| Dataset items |
_ _ _ _ _ _ _
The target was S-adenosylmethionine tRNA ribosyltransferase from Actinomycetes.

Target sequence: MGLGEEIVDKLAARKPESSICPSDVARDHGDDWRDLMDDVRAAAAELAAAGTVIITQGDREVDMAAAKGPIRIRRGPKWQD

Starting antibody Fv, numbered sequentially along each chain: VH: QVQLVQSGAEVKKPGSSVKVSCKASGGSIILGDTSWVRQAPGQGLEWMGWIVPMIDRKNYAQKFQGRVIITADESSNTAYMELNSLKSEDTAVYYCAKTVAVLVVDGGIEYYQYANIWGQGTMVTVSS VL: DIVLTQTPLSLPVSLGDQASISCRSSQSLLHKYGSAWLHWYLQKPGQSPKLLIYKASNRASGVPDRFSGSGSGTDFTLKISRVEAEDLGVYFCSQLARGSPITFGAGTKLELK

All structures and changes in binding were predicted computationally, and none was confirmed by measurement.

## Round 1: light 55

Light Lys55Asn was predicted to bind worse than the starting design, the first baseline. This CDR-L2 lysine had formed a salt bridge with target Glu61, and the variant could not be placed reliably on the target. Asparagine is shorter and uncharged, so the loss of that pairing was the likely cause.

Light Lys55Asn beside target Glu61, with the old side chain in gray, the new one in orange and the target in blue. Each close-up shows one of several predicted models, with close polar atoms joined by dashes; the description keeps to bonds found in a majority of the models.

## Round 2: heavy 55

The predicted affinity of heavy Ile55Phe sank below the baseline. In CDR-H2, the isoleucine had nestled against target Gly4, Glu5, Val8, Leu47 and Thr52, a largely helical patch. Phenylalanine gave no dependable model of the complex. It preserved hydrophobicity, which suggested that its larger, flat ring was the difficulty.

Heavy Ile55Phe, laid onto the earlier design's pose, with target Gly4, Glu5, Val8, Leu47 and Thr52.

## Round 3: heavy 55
_ _ _ _ _ _ _
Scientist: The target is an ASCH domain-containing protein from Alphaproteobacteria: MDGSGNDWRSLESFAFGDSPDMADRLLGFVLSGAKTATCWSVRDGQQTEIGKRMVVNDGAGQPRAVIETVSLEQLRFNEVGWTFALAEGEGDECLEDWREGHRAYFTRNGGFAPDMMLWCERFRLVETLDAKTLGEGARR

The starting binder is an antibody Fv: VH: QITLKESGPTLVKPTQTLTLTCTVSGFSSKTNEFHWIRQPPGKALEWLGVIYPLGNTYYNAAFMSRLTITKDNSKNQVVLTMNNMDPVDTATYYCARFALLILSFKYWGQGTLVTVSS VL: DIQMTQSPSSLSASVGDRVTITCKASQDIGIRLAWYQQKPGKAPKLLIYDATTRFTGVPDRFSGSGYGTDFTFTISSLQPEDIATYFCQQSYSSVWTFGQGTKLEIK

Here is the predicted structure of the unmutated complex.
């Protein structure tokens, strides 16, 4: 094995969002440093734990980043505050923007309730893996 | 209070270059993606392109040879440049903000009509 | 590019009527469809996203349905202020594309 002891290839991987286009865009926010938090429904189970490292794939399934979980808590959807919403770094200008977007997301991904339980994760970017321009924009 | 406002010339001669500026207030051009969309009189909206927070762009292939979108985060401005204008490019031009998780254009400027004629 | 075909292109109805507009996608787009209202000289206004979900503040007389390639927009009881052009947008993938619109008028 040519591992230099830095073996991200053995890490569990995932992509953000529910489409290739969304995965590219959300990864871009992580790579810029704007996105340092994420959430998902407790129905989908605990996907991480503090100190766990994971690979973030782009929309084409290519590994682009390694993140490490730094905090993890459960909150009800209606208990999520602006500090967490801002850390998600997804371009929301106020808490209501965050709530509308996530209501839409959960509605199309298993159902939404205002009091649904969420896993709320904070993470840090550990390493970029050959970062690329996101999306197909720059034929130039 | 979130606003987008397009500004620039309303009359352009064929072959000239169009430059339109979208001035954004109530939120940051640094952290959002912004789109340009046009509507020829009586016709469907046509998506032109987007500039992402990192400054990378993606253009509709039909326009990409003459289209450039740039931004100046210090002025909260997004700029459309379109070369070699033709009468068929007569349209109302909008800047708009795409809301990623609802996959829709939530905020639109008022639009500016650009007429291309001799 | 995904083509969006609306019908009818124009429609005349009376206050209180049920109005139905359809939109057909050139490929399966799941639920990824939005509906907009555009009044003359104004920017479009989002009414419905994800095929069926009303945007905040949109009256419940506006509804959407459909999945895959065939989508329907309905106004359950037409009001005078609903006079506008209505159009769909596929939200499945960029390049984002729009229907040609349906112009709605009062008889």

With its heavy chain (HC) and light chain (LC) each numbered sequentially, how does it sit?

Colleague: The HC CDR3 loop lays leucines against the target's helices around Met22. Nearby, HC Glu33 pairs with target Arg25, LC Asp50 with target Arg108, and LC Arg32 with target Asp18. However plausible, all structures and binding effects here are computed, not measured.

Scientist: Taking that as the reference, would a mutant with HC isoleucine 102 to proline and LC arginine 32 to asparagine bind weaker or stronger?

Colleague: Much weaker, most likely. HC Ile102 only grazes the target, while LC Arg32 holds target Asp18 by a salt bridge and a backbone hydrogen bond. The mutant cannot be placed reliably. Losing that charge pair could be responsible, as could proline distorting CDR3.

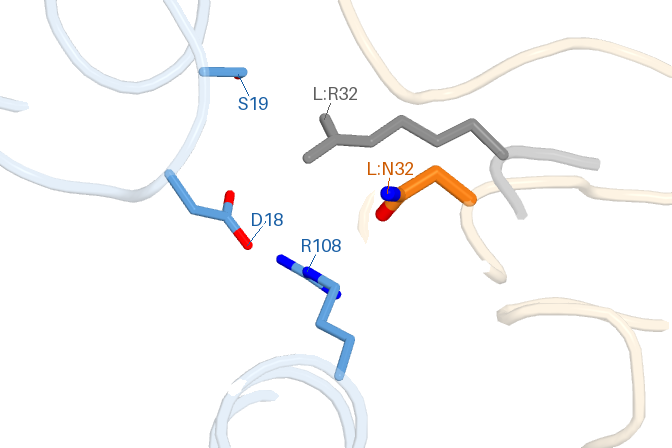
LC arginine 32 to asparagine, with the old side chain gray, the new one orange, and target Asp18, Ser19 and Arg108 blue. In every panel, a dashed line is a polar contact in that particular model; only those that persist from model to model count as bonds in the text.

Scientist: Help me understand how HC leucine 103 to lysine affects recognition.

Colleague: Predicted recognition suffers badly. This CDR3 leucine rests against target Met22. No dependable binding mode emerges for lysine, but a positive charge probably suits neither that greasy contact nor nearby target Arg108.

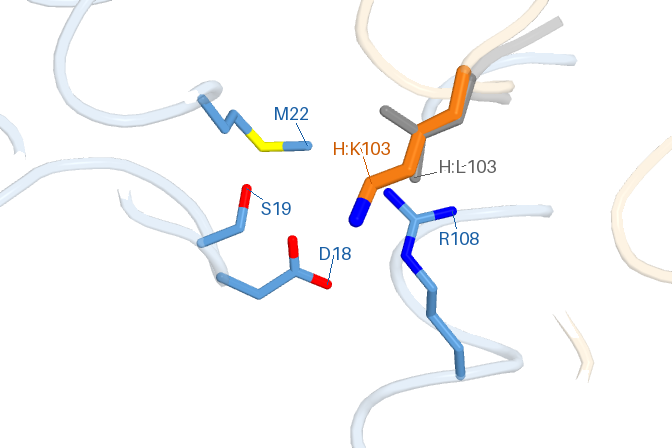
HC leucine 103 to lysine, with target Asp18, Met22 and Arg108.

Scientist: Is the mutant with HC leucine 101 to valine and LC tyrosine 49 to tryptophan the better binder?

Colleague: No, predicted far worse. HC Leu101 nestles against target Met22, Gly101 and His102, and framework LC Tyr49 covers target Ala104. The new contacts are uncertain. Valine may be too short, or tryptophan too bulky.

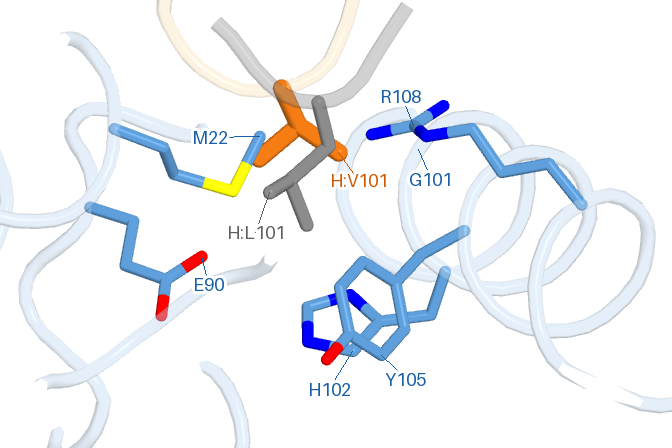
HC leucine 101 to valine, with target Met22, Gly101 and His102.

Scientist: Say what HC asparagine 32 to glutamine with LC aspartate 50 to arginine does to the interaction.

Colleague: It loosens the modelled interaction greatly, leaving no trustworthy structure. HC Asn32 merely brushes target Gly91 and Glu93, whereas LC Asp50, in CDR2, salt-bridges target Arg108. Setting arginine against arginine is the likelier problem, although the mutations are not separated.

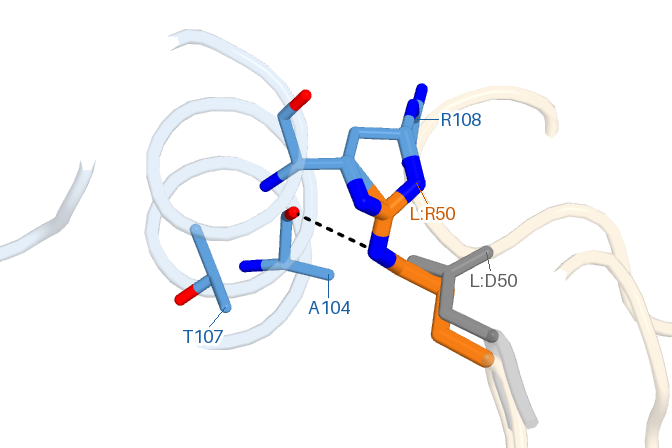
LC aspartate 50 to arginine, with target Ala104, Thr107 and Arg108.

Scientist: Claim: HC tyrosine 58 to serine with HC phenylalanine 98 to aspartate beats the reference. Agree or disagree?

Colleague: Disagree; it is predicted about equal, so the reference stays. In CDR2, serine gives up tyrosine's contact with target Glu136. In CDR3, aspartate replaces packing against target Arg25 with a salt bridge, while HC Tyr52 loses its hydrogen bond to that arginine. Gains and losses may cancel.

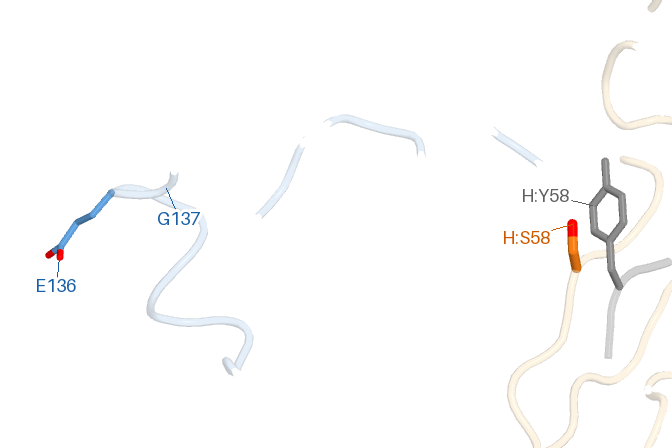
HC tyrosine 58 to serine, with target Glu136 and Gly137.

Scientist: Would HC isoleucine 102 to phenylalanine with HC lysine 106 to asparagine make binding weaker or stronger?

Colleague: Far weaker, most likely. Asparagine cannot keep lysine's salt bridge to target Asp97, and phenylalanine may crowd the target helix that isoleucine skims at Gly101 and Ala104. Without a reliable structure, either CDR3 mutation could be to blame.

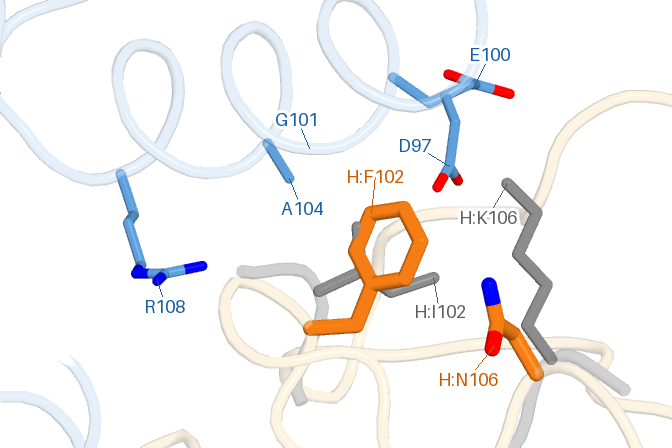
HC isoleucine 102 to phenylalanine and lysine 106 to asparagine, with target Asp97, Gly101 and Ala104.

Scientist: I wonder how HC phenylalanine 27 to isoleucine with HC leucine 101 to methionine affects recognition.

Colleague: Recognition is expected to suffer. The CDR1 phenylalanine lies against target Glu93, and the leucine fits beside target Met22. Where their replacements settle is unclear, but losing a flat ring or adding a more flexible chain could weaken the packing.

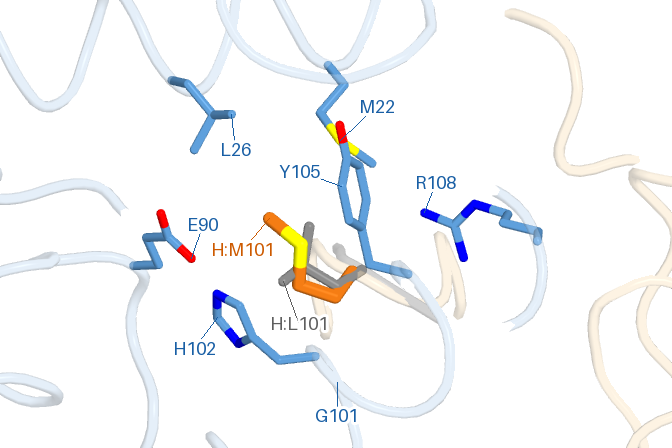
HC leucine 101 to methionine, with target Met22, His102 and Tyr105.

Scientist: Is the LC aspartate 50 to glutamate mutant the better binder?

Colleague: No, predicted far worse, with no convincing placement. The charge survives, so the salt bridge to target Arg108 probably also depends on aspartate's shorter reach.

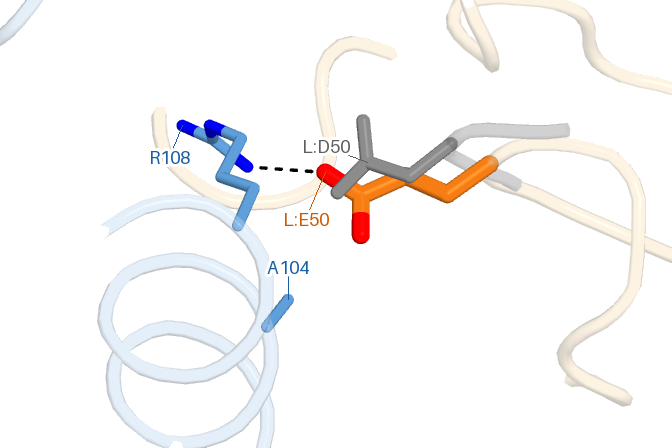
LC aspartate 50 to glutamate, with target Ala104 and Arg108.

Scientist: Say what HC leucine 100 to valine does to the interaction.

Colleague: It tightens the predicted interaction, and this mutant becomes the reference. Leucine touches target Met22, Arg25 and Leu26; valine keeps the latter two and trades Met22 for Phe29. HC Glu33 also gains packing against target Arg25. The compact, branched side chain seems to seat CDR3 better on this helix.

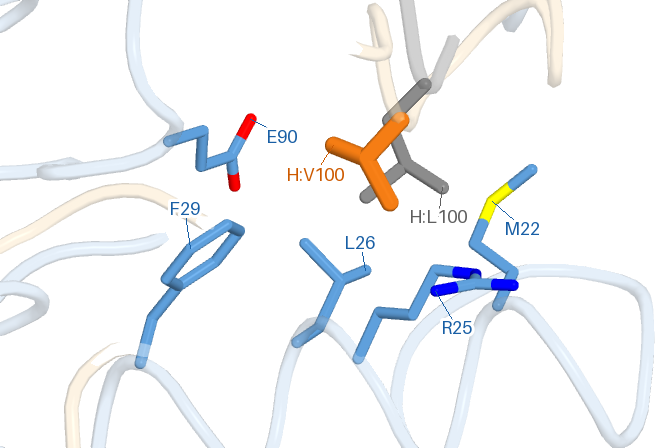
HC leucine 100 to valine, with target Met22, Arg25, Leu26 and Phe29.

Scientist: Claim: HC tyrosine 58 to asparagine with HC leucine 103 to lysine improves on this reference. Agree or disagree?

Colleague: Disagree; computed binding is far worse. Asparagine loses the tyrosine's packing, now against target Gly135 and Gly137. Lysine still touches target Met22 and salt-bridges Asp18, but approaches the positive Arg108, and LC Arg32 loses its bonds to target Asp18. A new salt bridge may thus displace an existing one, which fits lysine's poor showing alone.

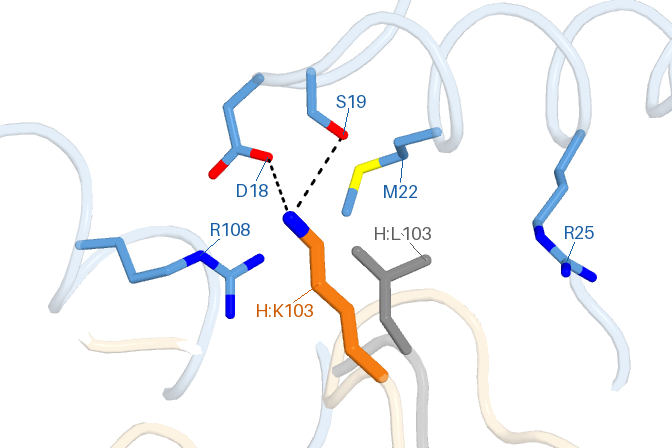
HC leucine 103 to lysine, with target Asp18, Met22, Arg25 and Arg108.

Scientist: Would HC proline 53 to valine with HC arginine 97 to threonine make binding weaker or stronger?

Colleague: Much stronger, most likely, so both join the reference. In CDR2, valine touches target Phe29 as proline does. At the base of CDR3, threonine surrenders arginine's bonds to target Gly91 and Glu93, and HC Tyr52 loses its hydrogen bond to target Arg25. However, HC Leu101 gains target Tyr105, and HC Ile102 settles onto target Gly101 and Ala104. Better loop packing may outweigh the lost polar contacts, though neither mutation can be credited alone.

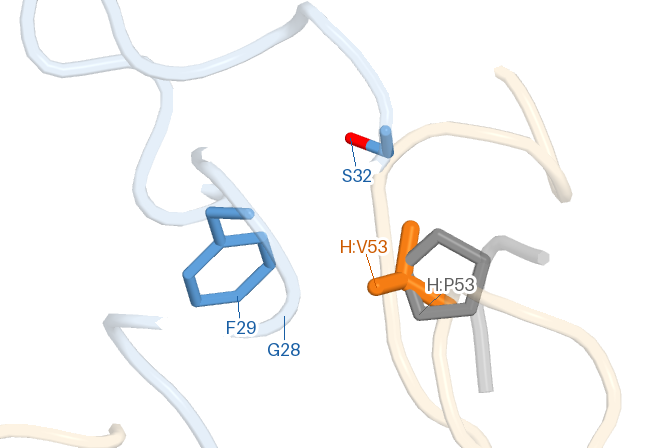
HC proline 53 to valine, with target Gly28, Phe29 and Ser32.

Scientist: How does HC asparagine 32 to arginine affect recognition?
_ _ _ _ _ _ _
| Exercise |
Here the job is to copy the stretch of records from the line containing "With its heavy" through the line containing "Colleague: Predicted recognition", word for word. Leave every picture out.

| Expected answer |
With its heavy chain (HC) and light chain (LC) each numbered sequentially, how does it sit?

Colleague: The HC CDR3 loop lays leucines against the target's helices around Met22. Nearby, HC Glu33 pairs with target Arg25, LC Asp50 with target Arg108, and LC Arg32 with target Asp18. However plausible, all structures and binding effects here are computed, not measured.

Scientist: Taking that as the reference, would a mutant with HC isoleucine 102 to proline and LC arginine 32 to asparagine bind weaker or stronger?

Colleague: Much weaker, most likely. HC Ile102 only grazes the target, while LC Arg32 holds target Asp18 by a salt bridge and a backbone hydrogen bond. The mutant cannot be placed reliably. Losing that charge pair could be responsible, as could proline distorting CDR3.

LC arginine 32 to asparagine, with the old side chain gray, the new one orange, and target Asp18, Ser19 and Arg108 blue. In every panel, a dashed line is a polar contact in that particular model; only those that persist from model to model count as bonds in the text.

Scientist: Help me understand how HC leucine 103 to lysine affects recognition.

Colleague: Predicted recognition suffers badly. This CDR3 leucine rests against target Met22. No dependable binding mode emerges for lysine, but a positive charge probably suits neither that greasy contact nor nearby target Arg108.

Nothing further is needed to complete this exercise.